Professor Andrew McEvoy

Neurosurgeon

Published: 06/08/2021
Edited by: Karolyn Judge


Most skull base tumours are benign but some can be cancerous and require rapid action. Even if they aren't life threatening and are causing symptoms, they need treatment. But what's involved? Leading consultant neurosurgeon Professor Andrew McEvoy has put together an expert guide.

 

After a diagnosis of skull base tumour, how quickly should treatment start?

The treatment for skull base tumours depends on the type of tumour, generally both benign and malignant tumours can occur in the skull base. Benign tumour like meningiomas, acoustic neuromas, nerve sheath tumours are slow growing and there is no immediate need to start treatment unless they become symptomatic and/or there is rapid tumour progression. Aggressive skull base tumours like chordomas/chondrosarcomas need treatment sooner.

 

What treatments are there for skull base tumours?

Surgery and radiotherapy are the main treatment modality for skull base tumours or a combined modality approach with surgery followed by adjuvant radiotherapy, can be considered.

 

What factors do you take into account when creating a treatment plan?

tumour histology location of tumour age of patient performance status of patient rapidness of tumour progression radiotherapy tolerance of surrounding organs at risk such as:

 

1. Brainstem. 2. Spinal cord. 3. Optic nerves. 4. Cochlea 5. Retina. 6. Cranial nerve. 7. Brain tissue. 8. Hippocampus.

 

What is the survival rate of patients with a skull base tumour?

The survival rate of skull base tumours depends on the histology of the tumour and whether they are benign/aggressive.
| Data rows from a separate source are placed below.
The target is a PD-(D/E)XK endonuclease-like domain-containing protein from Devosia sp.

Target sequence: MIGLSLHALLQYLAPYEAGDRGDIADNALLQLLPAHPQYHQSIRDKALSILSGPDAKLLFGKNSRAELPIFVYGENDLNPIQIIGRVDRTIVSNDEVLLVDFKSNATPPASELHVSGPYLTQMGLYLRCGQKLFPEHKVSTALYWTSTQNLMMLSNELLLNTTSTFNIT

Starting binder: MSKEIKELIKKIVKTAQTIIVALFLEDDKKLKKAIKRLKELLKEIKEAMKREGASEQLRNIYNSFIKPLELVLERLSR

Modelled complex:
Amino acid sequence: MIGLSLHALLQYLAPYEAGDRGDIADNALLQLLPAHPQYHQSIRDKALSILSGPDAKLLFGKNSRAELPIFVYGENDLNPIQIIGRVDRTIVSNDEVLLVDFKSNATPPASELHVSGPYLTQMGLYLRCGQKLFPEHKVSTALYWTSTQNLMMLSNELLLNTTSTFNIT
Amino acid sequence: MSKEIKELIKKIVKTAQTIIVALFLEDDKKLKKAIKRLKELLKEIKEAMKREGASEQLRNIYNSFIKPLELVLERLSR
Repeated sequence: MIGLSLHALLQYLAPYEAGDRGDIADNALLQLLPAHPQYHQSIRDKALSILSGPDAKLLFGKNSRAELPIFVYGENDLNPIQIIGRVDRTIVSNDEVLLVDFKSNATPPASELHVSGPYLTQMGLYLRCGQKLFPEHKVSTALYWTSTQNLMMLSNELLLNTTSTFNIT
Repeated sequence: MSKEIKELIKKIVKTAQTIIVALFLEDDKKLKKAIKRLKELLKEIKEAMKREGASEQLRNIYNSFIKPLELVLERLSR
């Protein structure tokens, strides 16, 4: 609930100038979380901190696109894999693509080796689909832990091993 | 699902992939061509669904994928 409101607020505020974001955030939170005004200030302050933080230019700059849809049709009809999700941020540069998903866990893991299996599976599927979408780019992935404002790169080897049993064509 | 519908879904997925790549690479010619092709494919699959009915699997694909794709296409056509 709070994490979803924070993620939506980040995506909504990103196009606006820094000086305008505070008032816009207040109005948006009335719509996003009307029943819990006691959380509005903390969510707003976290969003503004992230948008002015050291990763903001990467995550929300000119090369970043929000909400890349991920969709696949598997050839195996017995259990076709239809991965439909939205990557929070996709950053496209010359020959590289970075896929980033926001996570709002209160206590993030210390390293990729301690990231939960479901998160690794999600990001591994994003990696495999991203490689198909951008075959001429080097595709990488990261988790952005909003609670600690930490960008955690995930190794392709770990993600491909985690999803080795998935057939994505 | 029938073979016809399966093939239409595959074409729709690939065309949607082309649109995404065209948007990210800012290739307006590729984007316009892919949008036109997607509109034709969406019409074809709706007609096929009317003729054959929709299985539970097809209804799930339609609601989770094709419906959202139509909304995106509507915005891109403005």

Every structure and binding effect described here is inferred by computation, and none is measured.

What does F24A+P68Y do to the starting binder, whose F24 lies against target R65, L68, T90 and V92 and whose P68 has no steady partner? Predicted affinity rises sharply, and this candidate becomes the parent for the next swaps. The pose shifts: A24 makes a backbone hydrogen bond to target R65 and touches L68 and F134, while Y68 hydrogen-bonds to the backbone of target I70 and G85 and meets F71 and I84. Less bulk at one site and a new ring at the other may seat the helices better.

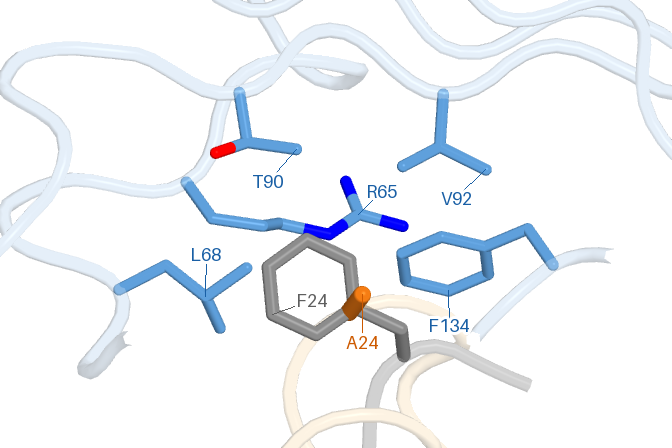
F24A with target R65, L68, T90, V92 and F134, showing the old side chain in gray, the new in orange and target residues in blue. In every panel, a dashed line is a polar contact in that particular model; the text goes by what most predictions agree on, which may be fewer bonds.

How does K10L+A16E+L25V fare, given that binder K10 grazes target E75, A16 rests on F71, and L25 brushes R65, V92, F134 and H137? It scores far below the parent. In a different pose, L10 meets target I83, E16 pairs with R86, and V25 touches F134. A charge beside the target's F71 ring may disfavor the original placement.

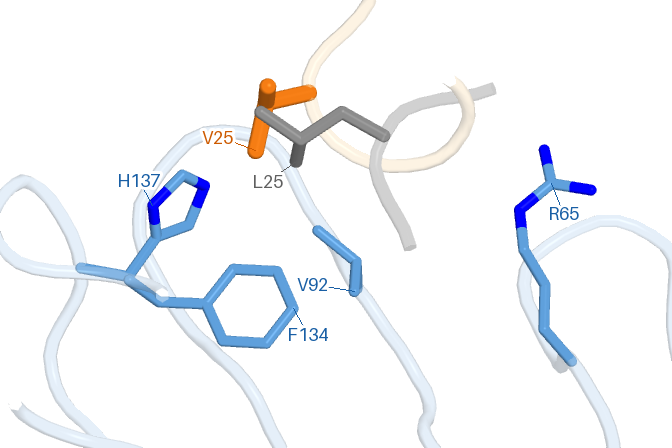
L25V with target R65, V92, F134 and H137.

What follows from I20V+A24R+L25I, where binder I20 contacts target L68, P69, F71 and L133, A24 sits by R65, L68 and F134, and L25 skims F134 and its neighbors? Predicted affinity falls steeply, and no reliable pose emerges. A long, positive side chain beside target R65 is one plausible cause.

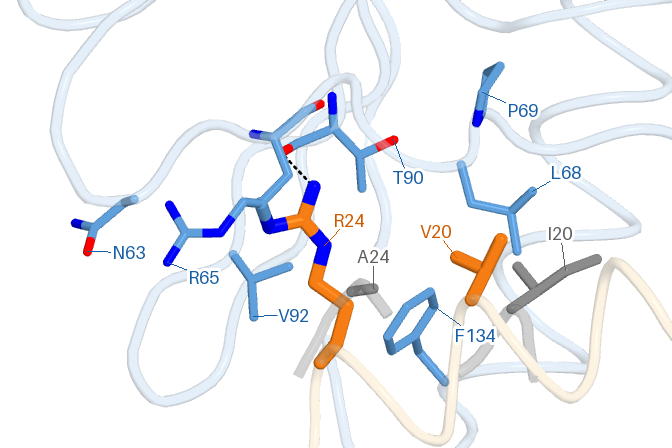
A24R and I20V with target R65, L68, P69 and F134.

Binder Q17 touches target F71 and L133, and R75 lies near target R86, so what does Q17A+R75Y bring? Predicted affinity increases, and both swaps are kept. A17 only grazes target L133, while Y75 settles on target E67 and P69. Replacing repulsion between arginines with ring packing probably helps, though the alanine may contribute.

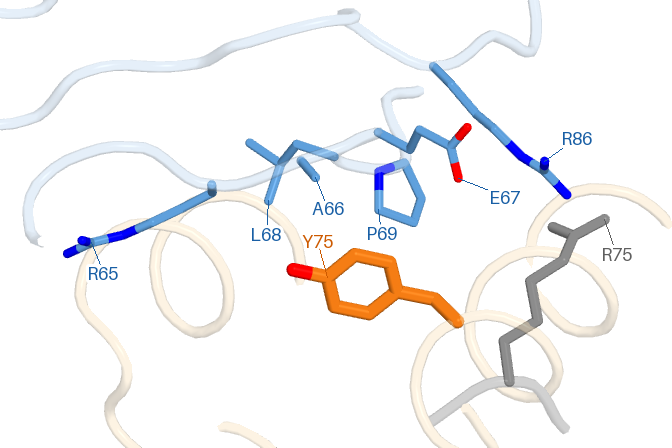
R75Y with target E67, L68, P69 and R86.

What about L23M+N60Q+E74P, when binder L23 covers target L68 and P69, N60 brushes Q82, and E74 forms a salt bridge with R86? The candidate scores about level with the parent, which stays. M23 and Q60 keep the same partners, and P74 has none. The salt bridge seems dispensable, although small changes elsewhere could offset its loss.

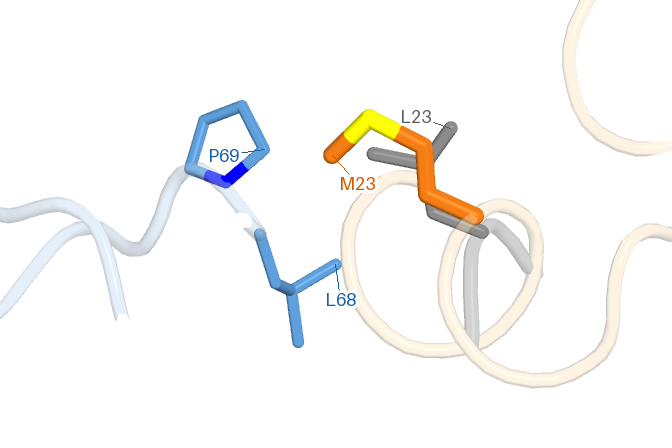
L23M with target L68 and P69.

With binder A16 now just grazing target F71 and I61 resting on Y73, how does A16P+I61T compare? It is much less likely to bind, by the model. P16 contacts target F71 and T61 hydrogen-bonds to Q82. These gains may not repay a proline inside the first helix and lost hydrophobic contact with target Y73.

Generally, benign tumours are more common in skull base region and the survival is very good for such benign tumours like meningiomas. Chordomas are more aggressive and malignant tumours and five-year survival is around 70 per cent. Chondrosarcoma which occurs in the skull base have a better five-year survival rate of 85 per cent.

 

When is palliative care the best option?

Skull base tumours are best managed with surgery, radiotherapy or a combined surgery-radiotherapy approach, but if the skull base tumours are extensive/advanced with severe symptoms in an elderly patient with poor performance status, then palliative care would be the most appropriate management.

 

What is the life expectancy of patients after treatment?

Life expectancy depends on the histology and aggressiveness of skull base tumours. Most benign tumours have a good prognosis and longer life expectancy, but aggressive tumours like chordoma/secondaries tend to have a shorter life expectancy.

 

How often should patients have check-ups after recovery?

Benign tumours are followed up clinically at six monthly intervals in the first year after their treatment and thereafter with annual scans. Aggressive skull base tumours are followed up at four to six monthly intervals. The follow up check-ups include clinical examination and yearly MRI scans.